Primitivo and the white Fiano may eventually lead the way to other low-yield varieties cultivated in artisanal styles on micro-regional levels such as Ottavianello and Sussumaniello near Ostuni, and Verdeca and Bianco d’Alessano near Lorcorotondo and Martina Franca.
There’s so much confidence in Puglia’s potential that producers from other regions such as the Tuscan-based Antinori, which owns Tormaresca, and the Veneto’s Zonin1821, are rejuvenating estates here, and focusing on varieties like Fiano, an ancient native grape that was all but eliminated. At Zonin’s Masseria Altemura, a 650-acre estate in Salento, the focus is solely on the lesser-knowns: Negroamaro, Primitivo di Manduria, Fiano, Sussumaniello and Aglianico.
Franco Giacosa, technical director and chief enologist for Zonin, says the company surveyed Italy for the next best place for investment and headed to Puglia 16 years ago upon seeing the potential for “new and interesting wines.”

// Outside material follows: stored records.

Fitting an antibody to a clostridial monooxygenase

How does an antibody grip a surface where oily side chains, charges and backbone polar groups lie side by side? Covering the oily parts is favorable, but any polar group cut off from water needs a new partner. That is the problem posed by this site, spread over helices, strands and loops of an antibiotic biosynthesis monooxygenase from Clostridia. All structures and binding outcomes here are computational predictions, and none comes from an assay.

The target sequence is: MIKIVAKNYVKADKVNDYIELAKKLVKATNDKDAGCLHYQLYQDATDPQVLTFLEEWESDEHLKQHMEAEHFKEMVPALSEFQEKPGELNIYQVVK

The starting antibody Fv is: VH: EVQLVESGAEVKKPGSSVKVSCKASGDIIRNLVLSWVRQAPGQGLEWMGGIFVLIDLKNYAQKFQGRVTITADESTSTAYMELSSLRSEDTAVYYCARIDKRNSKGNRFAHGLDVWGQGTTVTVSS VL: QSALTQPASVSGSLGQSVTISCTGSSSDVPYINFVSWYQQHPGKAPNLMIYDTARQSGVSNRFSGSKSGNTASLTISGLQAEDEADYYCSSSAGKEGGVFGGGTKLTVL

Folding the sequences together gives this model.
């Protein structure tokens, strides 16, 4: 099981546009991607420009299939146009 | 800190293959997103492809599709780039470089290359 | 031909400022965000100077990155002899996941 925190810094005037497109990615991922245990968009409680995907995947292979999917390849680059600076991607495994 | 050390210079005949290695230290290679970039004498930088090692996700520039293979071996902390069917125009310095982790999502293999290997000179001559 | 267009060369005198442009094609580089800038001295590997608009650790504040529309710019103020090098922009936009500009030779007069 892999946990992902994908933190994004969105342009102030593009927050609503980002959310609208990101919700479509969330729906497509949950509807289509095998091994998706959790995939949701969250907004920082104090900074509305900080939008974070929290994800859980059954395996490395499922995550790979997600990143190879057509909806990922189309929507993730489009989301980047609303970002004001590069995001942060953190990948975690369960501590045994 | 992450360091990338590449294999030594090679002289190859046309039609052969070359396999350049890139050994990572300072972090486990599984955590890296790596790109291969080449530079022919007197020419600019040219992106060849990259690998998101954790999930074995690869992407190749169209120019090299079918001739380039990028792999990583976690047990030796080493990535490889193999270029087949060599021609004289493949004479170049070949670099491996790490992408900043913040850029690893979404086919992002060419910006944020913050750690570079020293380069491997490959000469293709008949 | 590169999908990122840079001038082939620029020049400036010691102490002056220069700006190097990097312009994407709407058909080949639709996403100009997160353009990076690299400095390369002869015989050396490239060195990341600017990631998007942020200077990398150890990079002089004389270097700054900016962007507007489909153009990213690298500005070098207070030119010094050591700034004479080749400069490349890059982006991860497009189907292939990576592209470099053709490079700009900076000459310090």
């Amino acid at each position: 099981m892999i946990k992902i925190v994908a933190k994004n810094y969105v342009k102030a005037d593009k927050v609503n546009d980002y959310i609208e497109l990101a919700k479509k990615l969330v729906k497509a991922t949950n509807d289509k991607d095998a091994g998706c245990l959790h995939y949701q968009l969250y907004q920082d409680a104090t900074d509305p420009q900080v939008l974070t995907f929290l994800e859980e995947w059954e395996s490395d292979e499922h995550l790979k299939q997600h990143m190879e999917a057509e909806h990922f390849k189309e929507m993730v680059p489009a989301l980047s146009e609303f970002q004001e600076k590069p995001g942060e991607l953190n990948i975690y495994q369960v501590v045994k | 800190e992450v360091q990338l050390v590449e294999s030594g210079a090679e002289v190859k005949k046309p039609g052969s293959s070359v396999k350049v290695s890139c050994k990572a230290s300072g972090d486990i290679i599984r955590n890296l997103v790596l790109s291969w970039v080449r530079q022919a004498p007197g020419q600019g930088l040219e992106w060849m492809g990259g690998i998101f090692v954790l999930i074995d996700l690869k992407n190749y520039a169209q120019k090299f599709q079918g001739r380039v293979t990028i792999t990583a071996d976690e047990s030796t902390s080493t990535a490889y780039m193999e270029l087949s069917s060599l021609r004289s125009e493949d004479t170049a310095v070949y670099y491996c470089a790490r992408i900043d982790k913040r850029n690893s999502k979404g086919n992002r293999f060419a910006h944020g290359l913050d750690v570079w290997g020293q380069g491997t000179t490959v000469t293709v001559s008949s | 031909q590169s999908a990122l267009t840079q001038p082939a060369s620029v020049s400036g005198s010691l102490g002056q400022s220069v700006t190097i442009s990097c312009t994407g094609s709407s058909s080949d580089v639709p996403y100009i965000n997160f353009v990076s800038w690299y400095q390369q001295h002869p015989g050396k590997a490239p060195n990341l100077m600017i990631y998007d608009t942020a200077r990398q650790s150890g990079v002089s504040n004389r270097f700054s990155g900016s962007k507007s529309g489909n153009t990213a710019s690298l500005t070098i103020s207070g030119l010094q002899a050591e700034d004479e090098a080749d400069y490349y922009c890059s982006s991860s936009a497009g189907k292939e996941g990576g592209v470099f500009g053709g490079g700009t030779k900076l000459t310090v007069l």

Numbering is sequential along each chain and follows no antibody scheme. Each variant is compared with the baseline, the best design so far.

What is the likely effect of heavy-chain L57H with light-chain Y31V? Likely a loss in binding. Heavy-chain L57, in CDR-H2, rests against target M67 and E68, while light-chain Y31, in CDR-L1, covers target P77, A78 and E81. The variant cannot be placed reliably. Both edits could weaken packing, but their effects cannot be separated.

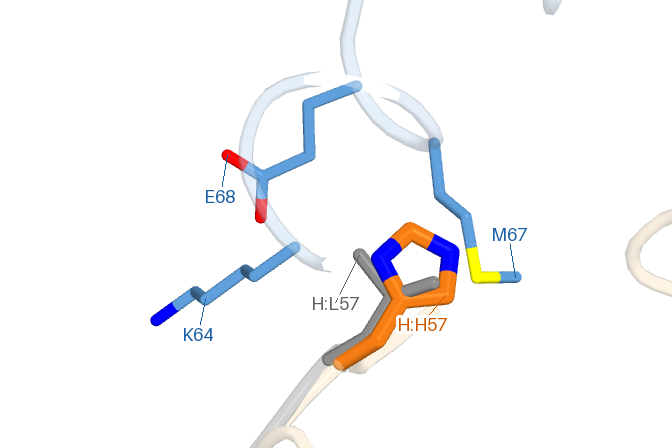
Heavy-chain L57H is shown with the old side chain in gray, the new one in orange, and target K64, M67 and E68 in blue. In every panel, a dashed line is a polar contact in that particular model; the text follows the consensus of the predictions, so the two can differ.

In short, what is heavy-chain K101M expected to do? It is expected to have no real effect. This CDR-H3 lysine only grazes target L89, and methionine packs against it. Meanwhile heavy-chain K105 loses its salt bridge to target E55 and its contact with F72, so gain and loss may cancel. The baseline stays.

“[We] know how to maximize the potential of a territory and of a vine. In Puglia, [we] wish to develop a kind of viticulture more natural and sustainable, aimed to preserve the fertility of the soil, have wines with the characteristics of the territory,” he says.
Says Emerson, “I think every area now is embracing the terroir concept to one degree or another—including the Farnese winemakers in Puglia who are very focused on vineyard management including vine and clone selection, and reducing yield.”
The region has another high-profile cheerleader: Riccardo Cotarella, Italy’s leading wine consultant. He’s bullish on southern wines—and he won’t let Puglia be bullied about any more.
“Puglia does not need to plant international varieties and doesn’t even need to plant other Italian varieties,” he said. “For 30 years it was the destiny of Puglia to ship to other countries, but there was no dignity at home.
“Thirty years ago, you would say wines from Puglia would be oxidized—today that would not happen. What changed? The technology and the commitment.”